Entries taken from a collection
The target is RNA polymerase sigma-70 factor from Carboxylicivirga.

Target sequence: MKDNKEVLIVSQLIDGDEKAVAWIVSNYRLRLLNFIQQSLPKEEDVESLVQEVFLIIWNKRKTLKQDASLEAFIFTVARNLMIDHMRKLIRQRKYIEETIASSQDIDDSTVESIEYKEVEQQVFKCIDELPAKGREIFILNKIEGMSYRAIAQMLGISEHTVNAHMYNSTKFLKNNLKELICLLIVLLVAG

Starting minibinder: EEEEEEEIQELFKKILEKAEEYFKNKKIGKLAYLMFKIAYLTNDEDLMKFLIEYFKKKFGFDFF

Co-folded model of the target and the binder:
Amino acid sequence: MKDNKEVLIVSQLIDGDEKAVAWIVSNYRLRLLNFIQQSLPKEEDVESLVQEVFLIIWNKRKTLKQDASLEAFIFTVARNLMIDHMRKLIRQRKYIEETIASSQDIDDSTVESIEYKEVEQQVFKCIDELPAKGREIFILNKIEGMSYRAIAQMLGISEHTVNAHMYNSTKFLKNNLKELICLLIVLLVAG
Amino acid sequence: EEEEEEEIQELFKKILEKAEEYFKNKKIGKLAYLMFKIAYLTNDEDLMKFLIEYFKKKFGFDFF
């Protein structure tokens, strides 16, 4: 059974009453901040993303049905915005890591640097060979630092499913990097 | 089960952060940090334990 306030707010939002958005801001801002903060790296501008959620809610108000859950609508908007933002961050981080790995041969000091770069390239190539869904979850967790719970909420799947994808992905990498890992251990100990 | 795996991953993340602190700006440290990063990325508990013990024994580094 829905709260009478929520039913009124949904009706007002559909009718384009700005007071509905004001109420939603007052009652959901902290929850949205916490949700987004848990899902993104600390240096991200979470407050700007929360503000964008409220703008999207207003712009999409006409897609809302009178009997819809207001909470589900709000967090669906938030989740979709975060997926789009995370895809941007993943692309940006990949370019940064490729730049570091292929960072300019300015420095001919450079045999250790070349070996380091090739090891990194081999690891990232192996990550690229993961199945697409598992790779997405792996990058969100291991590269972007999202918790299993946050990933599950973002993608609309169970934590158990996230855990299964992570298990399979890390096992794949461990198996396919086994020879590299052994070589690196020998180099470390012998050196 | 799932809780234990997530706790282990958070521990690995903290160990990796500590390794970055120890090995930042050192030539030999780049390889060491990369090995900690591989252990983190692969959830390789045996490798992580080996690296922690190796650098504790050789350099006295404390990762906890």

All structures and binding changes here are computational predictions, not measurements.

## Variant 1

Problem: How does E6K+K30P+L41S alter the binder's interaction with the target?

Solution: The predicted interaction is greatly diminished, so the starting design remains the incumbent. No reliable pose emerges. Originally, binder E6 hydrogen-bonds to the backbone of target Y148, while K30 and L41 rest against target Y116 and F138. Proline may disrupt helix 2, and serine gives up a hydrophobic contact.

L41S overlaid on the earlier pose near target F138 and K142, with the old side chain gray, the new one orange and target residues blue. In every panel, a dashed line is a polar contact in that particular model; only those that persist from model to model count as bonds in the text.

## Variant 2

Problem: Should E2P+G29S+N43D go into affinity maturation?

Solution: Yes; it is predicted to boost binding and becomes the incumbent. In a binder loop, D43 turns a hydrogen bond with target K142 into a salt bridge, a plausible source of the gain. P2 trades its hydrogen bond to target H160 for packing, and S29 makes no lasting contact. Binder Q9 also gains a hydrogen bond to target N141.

==

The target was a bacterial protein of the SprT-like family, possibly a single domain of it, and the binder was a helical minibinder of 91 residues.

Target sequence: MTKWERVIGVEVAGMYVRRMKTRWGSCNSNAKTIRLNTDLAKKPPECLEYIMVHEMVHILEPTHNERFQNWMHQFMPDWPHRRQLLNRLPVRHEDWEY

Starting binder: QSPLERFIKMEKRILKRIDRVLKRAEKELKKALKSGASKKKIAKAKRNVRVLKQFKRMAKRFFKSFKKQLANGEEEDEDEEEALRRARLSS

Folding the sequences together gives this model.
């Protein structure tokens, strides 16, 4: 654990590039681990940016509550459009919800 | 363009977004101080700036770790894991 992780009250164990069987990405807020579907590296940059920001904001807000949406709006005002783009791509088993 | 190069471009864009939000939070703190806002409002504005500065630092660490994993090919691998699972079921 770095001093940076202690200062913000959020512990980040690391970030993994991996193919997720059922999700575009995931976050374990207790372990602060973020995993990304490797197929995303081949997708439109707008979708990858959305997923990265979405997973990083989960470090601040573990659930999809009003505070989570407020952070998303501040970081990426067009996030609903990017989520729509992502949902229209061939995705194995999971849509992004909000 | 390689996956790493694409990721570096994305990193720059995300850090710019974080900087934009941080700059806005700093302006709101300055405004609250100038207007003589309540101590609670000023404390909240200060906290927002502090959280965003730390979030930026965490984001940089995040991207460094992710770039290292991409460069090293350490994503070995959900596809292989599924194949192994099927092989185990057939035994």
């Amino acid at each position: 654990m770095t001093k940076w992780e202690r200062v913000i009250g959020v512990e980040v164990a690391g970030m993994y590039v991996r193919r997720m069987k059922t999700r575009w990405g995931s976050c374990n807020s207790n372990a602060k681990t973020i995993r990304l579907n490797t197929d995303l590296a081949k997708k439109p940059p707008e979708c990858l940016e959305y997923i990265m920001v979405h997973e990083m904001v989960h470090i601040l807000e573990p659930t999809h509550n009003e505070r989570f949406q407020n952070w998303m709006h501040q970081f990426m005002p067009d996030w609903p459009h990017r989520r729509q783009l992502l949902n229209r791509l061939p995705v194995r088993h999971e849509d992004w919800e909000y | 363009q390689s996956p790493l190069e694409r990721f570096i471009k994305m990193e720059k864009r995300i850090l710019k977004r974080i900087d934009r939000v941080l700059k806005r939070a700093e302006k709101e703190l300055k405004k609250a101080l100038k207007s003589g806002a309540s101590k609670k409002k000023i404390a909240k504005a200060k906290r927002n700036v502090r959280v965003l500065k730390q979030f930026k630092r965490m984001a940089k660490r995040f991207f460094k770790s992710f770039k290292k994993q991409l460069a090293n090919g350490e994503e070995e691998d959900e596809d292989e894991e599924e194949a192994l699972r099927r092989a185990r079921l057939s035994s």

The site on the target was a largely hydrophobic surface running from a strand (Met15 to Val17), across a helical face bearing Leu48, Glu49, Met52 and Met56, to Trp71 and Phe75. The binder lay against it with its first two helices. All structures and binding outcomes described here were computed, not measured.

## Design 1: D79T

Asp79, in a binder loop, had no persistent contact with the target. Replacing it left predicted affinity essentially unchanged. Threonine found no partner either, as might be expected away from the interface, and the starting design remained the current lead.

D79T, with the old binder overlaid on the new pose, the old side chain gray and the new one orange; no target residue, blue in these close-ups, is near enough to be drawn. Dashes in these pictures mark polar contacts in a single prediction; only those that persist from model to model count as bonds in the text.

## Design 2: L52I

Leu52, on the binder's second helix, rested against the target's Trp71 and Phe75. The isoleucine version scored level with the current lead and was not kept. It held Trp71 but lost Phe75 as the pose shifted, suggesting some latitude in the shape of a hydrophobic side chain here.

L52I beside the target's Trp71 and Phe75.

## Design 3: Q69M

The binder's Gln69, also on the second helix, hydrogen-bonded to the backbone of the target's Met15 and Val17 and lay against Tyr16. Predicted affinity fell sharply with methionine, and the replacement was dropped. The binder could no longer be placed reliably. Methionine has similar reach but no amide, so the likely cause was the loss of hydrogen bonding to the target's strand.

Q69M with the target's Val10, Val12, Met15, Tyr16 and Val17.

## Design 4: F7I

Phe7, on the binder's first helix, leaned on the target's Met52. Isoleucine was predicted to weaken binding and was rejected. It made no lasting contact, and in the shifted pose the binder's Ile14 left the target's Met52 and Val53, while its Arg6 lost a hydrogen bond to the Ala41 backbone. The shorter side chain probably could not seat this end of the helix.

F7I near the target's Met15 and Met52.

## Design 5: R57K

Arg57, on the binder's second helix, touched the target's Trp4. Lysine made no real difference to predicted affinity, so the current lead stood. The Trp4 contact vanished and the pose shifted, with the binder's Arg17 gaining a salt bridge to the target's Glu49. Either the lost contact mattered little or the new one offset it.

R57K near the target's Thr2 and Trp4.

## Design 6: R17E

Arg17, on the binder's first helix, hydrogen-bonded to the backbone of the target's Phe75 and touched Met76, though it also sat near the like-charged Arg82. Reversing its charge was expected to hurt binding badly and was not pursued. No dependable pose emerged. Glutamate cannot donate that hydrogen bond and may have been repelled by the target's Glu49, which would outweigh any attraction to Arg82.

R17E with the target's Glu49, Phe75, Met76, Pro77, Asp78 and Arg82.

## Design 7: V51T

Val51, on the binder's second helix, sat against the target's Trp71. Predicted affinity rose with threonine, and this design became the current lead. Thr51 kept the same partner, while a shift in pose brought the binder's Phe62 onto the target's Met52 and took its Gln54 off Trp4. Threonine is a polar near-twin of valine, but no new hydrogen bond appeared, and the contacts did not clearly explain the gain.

Task directions:
Your answer should hold every line of the entries that contains the string "here".

Solved problem:
All structures and binding changes here are computational predictions, not measurements.
The site on the target was a largely hydrophobic surface running from a strand (Met15 to Val17), across a helical face bearing Leu48, Glu49, Met52 and Met56, to Trp71 and Phe75. The binder lay against it with its first two helices. All structures and binding outcomes described here were computed, not measured.
Leu52, on the binder's second helix, rested against the target's Trp71 and Phe75. The isoleucine version scored level with the current lead and was not kept. It held Trp71 but lost Phe75 as the pose shifted, suggesting some latitude in the shape of a hydrophobic side chain here.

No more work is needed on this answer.